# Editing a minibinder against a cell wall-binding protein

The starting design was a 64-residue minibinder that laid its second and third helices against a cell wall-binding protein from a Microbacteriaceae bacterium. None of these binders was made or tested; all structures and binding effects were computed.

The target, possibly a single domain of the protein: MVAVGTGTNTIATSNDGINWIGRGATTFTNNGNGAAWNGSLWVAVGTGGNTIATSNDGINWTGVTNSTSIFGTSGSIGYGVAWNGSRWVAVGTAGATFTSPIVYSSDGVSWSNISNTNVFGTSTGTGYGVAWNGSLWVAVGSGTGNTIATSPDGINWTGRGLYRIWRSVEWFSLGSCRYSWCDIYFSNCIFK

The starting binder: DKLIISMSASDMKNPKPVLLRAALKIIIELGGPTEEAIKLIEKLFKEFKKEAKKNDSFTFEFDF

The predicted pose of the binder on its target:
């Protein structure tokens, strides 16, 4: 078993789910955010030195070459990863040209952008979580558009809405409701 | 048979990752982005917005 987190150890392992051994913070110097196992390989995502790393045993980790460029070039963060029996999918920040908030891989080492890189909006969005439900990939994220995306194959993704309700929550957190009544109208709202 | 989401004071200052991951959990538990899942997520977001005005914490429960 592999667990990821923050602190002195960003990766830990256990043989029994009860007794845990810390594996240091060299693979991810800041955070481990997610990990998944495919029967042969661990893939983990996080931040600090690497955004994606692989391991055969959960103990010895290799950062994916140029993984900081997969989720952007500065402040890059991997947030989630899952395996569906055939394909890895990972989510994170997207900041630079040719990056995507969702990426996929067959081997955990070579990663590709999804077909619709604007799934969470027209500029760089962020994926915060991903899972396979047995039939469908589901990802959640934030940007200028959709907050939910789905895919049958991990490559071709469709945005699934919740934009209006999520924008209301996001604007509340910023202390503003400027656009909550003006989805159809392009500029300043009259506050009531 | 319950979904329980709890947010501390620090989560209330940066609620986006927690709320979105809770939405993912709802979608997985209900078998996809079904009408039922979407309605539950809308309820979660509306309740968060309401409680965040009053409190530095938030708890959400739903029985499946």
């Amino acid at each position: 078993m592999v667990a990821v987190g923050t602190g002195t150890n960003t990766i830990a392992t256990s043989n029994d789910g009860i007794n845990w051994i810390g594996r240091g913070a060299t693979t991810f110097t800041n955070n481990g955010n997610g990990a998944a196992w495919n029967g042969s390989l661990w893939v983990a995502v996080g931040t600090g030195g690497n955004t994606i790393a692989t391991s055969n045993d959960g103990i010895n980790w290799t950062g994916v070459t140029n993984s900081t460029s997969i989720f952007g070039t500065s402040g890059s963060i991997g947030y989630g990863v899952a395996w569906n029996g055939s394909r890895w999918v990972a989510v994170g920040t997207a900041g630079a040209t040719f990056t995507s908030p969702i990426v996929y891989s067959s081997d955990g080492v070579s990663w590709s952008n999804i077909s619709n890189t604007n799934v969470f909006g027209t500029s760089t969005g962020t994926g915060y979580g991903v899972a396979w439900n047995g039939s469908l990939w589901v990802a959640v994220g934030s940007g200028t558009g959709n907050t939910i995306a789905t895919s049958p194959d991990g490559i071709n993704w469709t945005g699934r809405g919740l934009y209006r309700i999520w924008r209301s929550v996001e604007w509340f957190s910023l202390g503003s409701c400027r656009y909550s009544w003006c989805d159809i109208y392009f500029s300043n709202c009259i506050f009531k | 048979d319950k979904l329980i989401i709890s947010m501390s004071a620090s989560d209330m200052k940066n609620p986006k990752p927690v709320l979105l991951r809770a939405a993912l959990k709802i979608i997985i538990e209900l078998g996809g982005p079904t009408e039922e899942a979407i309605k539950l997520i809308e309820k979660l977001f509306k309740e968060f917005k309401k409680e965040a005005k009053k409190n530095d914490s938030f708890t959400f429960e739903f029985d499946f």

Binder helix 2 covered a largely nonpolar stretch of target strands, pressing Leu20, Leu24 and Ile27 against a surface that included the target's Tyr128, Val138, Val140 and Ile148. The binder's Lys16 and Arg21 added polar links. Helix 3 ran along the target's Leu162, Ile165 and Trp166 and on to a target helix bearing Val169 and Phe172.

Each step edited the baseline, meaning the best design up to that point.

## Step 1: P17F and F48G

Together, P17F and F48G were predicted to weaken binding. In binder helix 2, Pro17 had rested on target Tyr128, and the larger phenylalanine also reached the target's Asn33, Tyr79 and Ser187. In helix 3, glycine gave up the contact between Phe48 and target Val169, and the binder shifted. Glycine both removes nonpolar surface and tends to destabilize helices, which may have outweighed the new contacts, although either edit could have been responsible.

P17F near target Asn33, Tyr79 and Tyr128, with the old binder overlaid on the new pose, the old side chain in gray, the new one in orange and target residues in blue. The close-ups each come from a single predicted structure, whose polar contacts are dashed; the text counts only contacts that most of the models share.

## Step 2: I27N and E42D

—————

### WHAT TO DO
All of the material must be given again exactly.

### YOUR RESPONSE
# Editing a minibinder against a cell wall-binding protein

The starting design was a 64-residue minibinder that laid its second and third helices against a cell wall-binding protein from a Microbacteriaceae bacterium. None of these binders was made or tested; all structures and binding effects were computed.

The target, possibly a single domain of the protein: MVAVGTGTNTIATSNDGINWIGRGATTFTNNGNGAAWNGSLWVAVGTGGNTIATSNDGINWTGVTNSTSIFGTSGSIGYGVAWNGSRWVAVGTAGATFTSPIVYSSDGVSWSNISNTNVFGTSTGTGYGVAWNGSLWVAVGSGTGNTIATSPDGINWTGRGLYRIWRSVEWFSLGSCRYSWCDIYFSNCIFK

The starting binder: DKLIISMSASDMKNPKPVLLRAALKIIIELGGPTEEAIKLIEKLFKEFKKEAKKNDSFTFEFDF

The predicted pose of the binder on its target:
């Protein structure tokens, strides 16, 4: 078993789910955010030195070459990863040209952008979580558009809405409701 | 048979990752982005917005 987190150890392992051994913070110097196992390989995502790393045993980790460029070039963060029996999918920040908030891989080492890189909006969005439900990939994220995306194959993704309700929550957190009544109208709202 | 989401004071200052991951959990538990899942997520977001005005914490429960 592999667990990821923050602190002195960003990766830990256990043989029994009860007794845990810390594996240091060299693979991810800041955070481990997610990990998944495919029967042969661990893939983990996080931040600090690497955004994606692989391991055969959960103990010895290799950062994916140029993984900081997969989720952007500065402040890059991997947030989630899952395996569906055939394909890895990972989510994170997207900041630079040719990056995507969702990426996929067959081997955990070579990663590709999804077909619709604007799934969470027209500029760089962020994926915060991903899972396979047995039939469908589901990802959640934030940007200028959709907050939910789905895919049958991990490559071709469709945005699934919740934009209006999520924008209301996001604007509340910023202390503003400027656009909550003006989805159809392009500029300043009259506050009531 | 319950979904329980709890947010501390620090989560209330940066609620986006927690709320979105809770939405993912709802979608997985209900078998996809079904009408039922979407309605539950809308309820979660509306309740968060309401409680965040009053409190530095938030708890959400739903029985499946």
């Amino acid at each position: 078993m592999v667990a990821v987190g923050t602190g002195t150890n960003t990766i830990a392992t256990s043989n029994d789910g009860i007794n845990w051994i810390g594996r240091g913070a060299t693979t991810f110097t800041n955070n481990g955010n997610g990990a998944a196992w495919n029967g042969s390989l661990w893939v983990a995502v996080g931040t600090g030195g690497n955004t994606i790393a692989t391991s055969n045993d959960g103990i010895n980790w290799t950062g994916v070459t140029n993984s900081t460029s997969i989720f952007g070039t500065s402040g890059s963060i991997g947030y989630g990863v899952a395996w569906n029996g055939s394909r890895w999918v990972a989510v994170g920040t997207a900041g630079a040209t040719f990056t995507s908030p969702i990426v996929y891989s067959s081997d955990g080492v070579s990663w590709s952008n999804i077909s619709n890189t604007n799934v969470f909006g027209t500029s760089t969005g962020t994926g915060y979580g991903v899972a396979w439900n047995g039939s469908l990939w589901v990802a959640v994220g934030s940007g200028t558009g959709n907050t939910i995306a789905t895919s049958p194959d991990g490559i071709n993704w469709t945005g699934r809405g919740l934009y209006r309700i999520w924008r209301s929550v996001e604007w509340f957190s910023l202390g503003s409701c400027r656009y909550s009544w003006c989805d159809i109208y392009f500029s300043n709202c009259i506050f009531k | 048979d319950k979904l329980i989401i709890s947010m501390s004071a620090s989560d209330m200052k940066n609620p986006k990752p927690v709320l979105l991951r809770a939405a993912l959990k709802i979608i997985i538990e209900l078998g996809g982005p079904t009408e039922e899942a979407i309605k539950l997520i809308e309820k979660l977001f509306k309740e968060f917005k309401k409680e965040a005005k009053k409190n530095d914490s938030f708890t959400f429960e739903f029985d499946f």

Binder helix 2 covered a largely nonpolar stretch of target strands, pressing Leu20, Leu24 and Ile27 against a surface that included the target's Tyr128, Val138, Val140 and Ile148. The binder's Lys16 and Arg21 added polar links. Helix 3 ran along the target's Leu162, Ile165 and Trp166 and on to a target helix bearing Val169 and Phe172.

Each step edited the baseline, meaning the best design up to that point.

## Step 1: P17F and F48G

Together, P17F and F48G were predicted to weaken binding. In binder helix 2, Pro17 had rested on target Tyr128, and the larger phenylalanine also reached the target's Asn33, Tyr79 and Ser187. In helix 3, glycine gave up the contact between Phe48 and target Val169, and the binder shifted. Glycine both removes nonpolar surface and tends to destabilize helices, which may have outweighed the new contacts, although either edit could have been responsible.

P17F near target Asn33, Tyr79 and Tyr128, with the old binder overlaid on the new pose, the old side chain in gray, the new one in orange and target residues in blue. The close-ups each come from a single predicted structure, whose polar contacts are dashed; the text counts only contacts that most of the models share.

## Step 2: I27N and E42D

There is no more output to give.